I mentioned this to Starbeak once, and Starbeak told me – in tones of infinite sympathy – something of Whalehab's story. He had been harpooned by whalers, who had destroyed part of his tail, and since then he had been of a somewhat melancholy temperament, as well as unable to swim quite straight.
This piqued my interest, and insofar as I could politely do so, I tried to swim further forward, to see more of this venerable old fellow. What struck me most – other than the frightful spectacle of his tail – was that he seemed to be searching for something.
I will never forget the day he first spoke to me. We were resting, I snuggled up with Squeakqueg as usual, when I heard his deep voice coming closer to me. I opened my eyes and saw his face for the first time. He was quite unlike how I had imagined him: there was nothing of frailty or sickness about him – he was old, yes, but strong with the craggy toughness of an ancient reef. Threading its way across his face and down the vast length of his body, there was a jagged scar.

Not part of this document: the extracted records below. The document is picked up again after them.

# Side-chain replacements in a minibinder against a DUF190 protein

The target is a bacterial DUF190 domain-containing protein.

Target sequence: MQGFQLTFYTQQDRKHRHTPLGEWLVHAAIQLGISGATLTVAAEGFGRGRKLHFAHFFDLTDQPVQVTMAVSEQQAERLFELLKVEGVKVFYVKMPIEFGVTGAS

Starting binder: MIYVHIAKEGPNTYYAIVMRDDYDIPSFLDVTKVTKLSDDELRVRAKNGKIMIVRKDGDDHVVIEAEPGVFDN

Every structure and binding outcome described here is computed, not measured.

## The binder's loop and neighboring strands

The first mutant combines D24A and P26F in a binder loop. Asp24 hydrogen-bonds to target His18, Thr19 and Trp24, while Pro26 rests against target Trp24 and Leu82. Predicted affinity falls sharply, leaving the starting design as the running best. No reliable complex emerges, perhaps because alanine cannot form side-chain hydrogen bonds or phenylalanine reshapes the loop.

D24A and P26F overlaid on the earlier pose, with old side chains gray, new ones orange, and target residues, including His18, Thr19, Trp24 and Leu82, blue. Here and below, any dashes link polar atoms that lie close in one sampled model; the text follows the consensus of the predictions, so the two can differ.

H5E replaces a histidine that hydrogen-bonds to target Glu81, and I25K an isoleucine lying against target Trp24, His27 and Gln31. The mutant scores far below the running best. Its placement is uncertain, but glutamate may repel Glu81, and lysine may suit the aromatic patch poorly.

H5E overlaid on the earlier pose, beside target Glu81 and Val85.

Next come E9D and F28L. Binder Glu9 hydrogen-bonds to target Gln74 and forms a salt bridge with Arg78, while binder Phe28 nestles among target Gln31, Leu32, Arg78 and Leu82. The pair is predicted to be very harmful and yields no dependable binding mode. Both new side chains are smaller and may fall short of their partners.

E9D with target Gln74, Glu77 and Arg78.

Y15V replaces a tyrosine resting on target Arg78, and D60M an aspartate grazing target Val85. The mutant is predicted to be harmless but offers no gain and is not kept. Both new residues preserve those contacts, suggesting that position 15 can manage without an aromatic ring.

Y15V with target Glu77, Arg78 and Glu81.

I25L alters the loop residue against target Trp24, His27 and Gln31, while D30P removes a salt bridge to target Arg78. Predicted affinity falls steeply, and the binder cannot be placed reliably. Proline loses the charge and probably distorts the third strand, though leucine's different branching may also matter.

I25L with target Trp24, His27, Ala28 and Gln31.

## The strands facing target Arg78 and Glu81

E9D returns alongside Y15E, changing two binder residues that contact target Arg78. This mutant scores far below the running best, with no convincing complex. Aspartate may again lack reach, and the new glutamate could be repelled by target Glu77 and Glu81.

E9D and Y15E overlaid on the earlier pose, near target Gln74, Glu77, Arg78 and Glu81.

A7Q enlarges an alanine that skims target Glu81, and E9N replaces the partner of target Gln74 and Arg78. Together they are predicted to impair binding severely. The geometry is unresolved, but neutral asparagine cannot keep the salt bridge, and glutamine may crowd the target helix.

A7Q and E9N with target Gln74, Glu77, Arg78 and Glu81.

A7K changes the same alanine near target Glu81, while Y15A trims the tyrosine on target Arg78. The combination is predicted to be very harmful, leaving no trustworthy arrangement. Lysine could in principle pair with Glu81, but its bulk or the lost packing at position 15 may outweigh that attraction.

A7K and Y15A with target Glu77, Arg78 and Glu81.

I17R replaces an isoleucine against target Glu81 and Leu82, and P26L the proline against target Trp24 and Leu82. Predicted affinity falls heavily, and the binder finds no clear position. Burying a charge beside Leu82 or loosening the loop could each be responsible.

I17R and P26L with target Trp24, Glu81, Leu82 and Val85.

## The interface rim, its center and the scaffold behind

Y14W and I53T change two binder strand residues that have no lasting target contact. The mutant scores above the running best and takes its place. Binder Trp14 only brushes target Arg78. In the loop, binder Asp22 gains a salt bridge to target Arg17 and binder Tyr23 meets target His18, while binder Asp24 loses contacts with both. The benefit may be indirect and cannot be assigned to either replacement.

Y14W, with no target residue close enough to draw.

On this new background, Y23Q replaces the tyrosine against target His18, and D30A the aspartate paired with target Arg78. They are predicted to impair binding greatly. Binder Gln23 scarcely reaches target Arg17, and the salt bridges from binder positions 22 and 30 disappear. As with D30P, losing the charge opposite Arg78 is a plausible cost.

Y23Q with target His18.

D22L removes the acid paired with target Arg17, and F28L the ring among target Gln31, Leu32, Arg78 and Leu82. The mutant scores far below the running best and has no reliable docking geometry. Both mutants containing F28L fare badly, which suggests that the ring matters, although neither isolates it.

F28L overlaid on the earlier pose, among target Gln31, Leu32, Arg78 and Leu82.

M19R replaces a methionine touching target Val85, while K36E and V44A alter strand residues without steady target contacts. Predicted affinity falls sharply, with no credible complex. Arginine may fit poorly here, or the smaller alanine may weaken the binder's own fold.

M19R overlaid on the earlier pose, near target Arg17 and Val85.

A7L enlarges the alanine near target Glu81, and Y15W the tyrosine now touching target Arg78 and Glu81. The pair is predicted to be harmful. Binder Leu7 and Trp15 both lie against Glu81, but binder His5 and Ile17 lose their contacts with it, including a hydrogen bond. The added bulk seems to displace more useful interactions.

He took a good look at me, as I at him.
"So you're the one who's been asking questions about me," he said, without anything by way of an introduction.

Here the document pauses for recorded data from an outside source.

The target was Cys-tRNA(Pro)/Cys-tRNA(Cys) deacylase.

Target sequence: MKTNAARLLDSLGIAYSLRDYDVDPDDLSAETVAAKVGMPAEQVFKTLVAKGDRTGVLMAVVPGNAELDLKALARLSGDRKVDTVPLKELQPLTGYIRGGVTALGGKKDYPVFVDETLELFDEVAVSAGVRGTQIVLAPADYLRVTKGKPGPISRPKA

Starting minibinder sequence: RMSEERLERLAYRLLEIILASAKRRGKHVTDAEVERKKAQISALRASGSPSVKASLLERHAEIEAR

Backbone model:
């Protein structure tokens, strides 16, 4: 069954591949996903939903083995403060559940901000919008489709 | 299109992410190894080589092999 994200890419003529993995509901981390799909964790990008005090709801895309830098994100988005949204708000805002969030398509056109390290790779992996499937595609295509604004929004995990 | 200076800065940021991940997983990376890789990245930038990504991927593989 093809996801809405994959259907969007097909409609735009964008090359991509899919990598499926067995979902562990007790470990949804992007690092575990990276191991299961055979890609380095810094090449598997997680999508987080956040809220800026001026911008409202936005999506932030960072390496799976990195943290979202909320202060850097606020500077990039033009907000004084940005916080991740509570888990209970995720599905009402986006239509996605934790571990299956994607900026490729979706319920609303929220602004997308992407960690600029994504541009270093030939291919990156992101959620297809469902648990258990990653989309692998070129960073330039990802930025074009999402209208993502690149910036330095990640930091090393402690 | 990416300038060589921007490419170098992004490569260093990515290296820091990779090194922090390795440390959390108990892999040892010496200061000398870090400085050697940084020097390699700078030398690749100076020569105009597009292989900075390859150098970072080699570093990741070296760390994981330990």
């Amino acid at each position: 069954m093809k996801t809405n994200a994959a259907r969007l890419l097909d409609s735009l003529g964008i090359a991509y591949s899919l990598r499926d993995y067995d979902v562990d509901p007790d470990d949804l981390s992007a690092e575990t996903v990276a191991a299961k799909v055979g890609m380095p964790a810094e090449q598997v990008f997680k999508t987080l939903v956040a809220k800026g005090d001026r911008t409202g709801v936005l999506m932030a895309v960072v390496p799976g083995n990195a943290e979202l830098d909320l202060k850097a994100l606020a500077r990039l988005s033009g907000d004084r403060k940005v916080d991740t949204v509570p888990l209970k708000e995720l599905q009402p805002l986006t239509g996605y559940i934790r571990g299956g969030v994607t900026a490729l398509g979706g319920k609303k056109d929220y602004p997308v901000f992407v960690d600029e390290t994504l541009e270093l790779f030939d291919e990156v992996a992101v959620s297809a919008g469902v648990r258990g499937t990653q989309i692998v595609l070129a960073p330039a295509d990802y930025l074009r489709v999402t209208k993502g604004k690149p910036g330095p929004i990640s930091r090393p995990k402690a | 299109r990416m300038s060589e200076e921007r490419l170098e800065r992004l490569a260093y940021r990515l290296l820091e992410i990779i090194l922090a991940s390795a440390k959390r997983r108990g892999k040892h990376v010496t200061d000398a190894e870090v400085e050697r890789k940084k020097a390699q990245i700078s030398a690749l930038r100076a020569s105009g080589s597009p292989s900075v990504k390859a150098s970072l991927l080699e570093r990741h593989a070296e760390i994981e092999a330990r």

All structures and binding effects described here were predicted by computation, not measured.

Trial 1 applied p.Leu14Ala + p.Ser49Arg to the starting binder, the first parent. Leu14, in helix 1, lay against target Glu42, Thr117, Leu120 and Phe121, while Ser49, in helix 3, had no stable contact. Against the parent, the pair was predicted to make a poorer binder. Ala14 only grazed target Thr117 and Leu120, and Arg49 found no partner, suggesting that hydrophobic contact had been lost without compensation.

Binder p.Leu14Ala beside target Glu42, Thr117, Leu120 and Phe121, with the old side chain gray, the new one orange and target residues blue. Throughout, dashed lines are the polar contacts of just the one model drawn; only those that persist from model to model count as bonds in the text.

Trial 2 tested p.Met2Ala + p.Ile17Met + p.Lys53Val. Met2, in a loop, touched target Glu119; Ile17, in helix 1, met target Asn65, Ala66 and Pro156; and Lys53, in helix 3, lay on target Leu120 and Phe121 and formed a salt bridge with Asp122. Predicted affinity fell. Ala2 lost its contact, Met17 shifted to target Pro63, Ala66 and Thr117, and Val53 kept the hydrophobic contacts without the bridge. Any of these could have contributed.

I answered in the affirmative, though feeling much abashed.
"Well, look your fill," he said, flicking that strange half-tail of his. "And see one who was broken in body and soul by those unholy monsters of the heights, mankind."

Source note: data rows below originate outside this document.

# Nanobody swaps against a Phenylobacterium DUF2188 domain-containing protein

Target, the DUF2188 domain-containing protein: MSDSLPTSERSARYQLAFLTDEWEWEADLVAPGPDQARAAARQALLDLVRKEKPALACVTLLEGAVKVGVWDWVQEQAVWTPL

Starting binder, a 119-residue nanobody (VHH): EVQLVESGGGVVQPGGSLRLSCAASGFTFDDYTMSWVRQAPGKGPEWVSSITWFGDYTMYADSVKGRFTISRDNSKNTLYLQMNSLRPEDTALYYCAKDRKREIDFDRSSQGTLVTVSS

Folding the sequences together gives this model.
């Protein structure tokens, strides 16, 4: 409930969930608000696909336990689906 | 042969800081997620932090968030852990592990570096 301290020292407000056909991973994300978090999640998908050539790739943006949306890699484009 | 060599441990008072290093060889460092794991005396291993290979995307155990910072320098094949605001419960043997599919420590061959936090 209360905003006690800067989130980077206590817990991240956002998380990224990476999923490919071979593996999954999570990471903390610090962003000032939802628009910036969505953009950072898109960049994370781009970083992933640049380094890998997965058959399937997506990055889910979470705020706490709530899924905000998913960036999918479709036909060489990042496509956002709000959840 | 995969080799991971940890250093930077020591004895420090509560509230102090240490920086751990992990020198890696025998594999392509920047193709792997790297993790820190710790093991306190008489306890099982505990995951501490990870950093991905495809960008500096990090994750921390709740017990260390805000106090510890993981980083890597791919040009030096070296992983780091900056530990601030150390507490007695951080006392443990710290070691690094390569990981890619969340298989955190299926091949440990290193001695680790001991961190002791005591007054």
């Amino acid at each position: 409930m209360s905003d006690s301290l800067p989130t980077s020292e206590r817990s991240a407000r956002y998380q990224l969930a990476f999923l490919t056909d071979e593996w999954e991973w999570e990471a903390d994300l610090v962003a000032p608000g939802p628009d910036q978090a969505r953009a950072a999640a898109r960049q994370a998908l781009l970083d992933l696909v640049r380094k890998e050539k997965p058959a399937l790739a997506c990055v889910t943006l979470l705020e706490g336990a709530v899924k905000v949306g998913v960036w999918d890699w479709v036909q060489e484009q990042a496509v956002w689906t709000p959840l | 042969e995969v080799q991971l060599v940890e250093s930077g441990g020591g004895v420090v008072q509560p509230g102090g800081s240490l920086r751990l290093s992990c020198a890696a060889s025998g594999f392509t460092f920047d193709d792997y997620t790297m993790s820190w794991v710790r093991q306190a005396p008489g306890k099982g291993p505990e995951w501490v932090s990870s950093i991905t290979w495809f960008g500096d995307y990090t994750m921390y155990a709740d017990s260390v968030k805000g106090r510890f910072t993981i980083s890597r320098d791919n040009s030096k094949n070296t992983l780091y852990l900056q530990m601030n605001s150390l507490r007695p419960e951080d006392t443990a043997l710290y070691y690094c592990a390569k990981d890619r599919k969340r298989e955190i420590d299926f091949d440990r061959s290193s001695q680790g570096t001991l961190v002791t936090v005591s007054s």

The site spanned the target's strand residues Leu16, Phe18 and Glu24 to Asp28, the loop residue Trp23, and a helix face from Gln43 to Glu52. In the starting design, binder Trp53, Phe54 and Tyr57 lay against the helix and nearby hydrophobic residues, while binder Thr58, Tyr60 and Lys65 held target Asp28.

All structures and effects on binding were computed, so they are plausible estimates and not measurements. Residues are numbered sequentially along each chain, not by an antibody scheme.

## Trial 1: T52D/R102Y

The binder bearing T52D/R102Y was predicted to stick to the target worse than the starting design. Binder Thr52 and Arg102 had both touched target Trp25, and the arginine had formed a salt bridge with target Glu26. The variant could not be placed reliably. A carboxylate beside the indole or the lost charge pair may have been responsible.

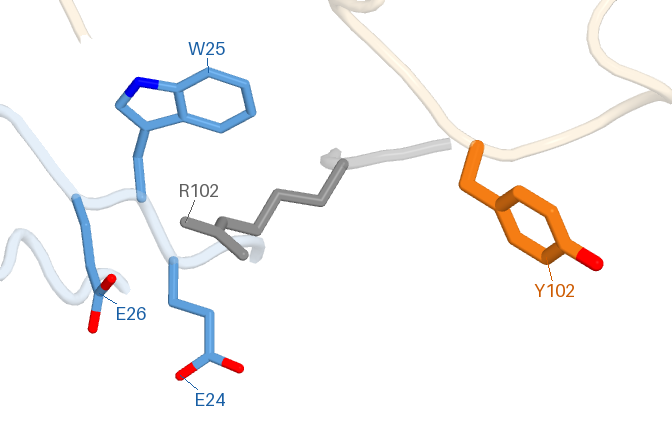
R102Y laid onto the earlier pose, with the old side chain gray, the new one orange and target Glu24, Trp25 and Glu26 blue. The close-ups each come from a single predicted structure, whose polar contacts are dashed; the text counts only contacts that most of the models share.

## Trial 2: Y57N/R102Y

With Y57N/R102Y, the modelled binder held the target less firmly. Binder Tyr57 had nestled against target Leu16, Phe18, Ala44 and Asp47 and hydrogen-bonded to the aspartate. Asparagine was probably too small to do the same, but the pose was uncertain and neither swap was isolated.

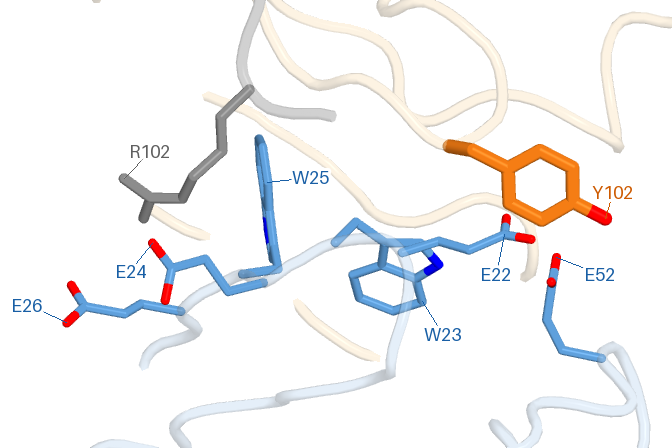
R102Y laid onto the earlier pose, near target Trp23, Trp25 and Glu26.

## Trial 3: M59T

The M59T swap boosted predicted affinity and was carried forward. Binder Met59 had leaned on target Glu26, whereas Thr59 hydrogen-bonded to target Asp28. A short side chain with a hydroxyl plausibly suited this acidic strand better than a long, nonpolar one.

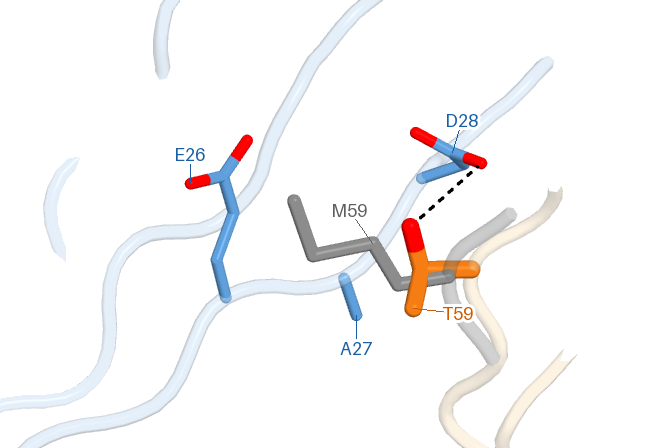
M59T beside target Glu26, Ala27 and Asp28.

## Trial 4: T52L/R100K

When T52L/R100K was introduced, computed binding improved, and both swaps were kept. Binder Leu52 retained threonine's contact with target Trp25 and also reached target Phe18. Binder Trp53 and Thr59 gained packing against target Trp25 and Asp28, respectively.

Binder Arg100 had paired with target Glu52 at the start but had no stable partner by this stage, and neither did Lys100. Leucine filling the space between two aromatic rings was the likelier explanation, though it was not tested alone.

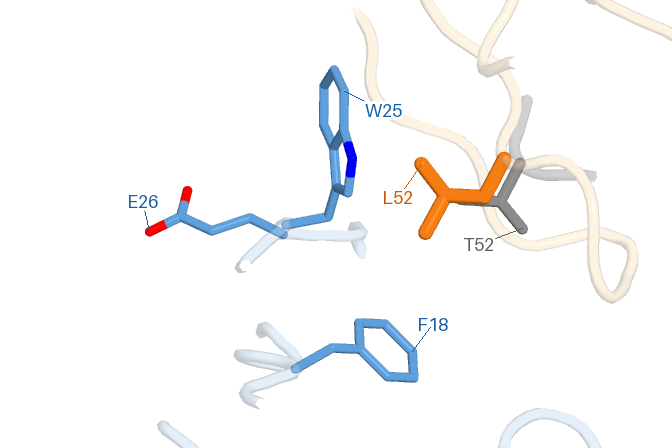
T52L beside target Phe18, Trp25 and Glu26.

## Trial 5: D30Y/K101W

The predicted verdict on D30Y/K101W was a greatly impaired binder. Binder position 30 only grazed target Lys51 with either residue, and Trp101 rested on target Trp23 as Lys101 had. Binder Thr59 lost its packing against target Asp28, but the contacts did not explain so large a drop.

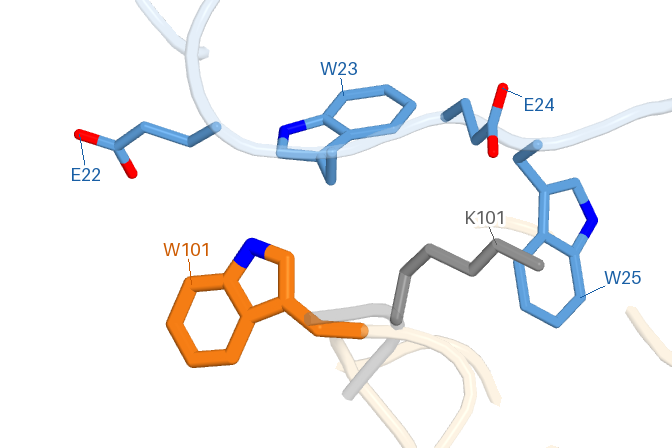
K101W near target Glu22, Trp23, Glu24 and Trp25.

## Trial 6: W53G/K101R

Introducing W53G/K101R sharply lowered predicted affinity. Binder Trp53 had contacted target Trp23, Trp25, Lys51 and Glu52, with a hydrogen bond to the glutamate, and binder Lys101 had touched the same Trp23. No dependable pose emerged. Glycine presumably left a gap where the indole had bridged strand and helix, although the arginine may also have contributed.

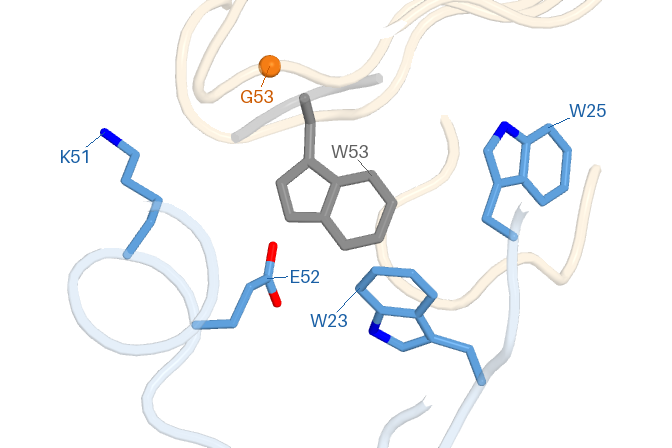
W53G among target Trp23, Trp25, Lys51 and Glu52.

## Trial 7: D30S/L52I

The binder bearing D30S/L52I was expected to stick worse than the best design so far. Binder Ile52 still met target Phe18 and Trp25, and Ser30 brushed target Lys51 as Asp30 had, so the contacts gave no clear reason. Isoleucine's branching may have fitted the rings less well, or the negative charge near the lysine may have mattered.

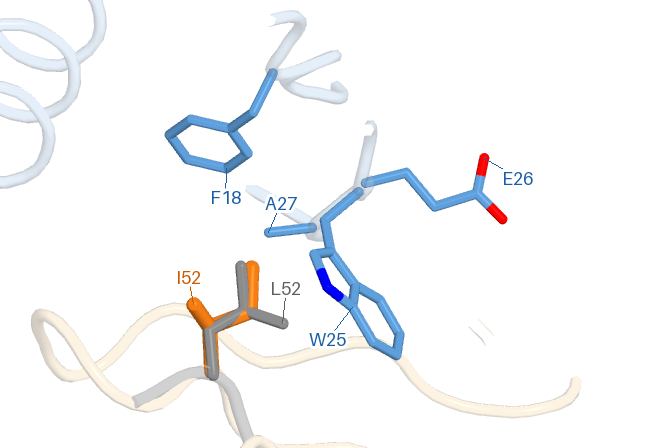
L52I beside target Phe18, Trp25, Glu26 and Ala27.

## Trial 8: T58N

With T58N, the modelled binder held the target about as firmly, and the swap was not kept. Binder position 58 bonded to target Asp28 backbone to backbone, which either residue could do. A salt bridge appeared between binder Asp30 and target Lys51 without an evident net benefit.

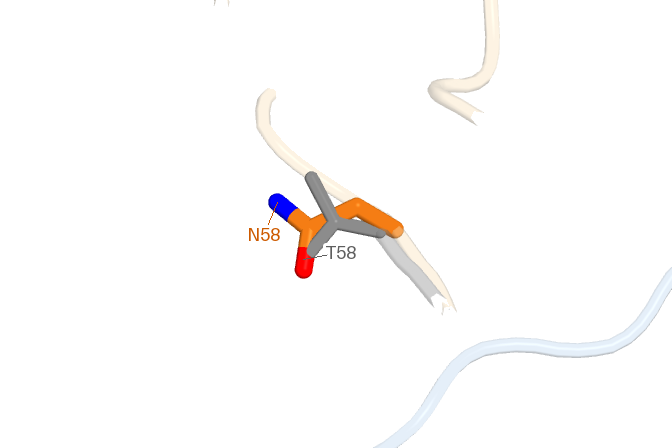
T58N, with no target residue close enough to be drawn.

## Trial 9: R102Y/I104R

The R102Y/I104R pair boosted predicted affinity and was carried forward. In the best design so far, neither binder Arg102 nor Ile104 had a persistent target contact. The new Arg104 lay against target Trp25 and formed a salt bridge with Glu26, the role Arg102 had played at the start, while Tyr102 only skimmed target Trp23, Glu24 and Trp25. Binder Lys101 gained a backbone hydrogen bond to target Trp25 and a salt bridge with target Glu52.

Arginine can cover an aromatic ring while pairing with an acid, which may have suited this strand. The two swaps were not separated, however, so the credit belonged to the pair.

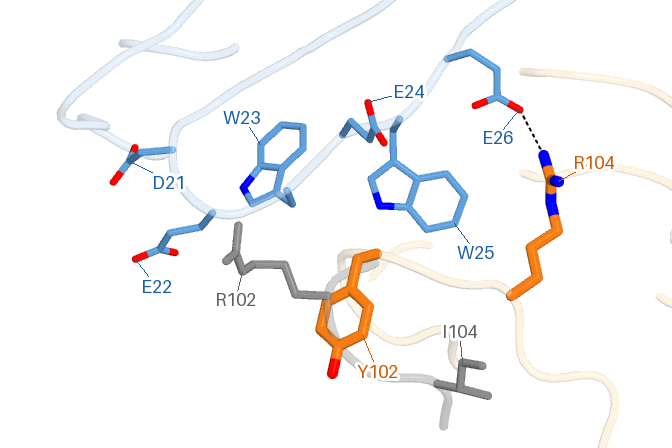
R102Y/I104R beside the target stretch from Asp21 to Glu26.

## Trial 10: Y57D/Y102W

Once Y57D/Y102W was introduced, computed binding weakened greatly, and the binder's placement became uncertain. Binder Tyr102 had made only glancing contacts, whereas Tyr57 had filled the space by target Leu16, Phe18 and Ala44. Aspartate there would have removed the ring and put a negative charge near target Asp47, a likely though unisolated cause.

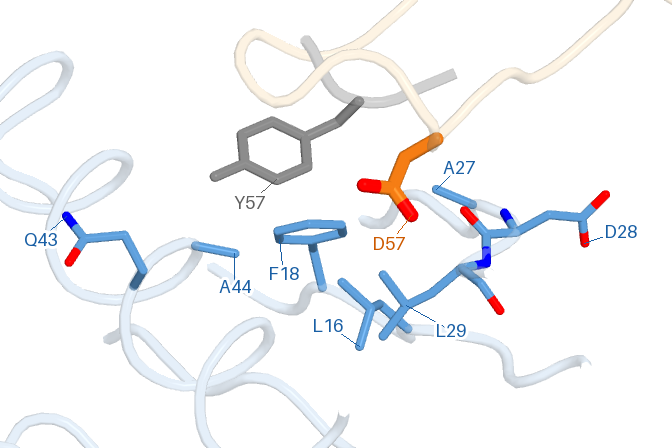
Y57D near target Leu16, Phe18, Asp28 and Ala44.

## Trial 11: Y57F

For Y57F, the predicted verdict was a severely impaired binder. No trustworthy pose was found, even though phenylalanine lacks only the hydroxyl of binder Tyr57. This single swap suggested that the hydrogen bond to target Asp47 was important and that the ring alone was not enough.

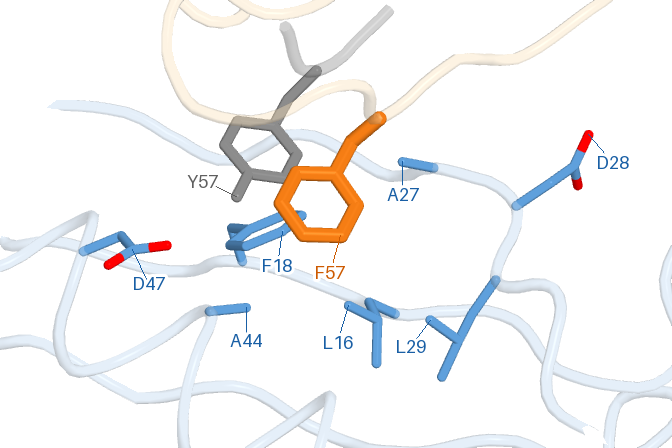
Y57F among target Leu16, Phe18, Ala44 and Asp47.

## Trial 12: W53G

(I hope you will forgive me for quoting those words of his.)
"I ... I was very sorry to hear about your misfortune, sir," I said. Then suddenly a terrible thought struck me and – young as a I was – I did not stop myself from speaking it aloud. "Is that what you're looking for?" I asked him. "The man who wounded you?" I shuddered – it was a terrible thought.
But he laughed – an unexpected sound from such a grim and solemn person. "No," he said. "That would be a pointless waste of time. Vengeance is for fools and humans, and I am neither. It has only been a couple of decades. I am sure I will feel better about it all in time. No, I'm looking for fish, mostly. There was a particularly tasty orange one I found a few weeks ago – do you know it by any chance?"
And that's the closest thing to an answer you're ever going to get. I only could be bothered with your silly questions even for a few moments.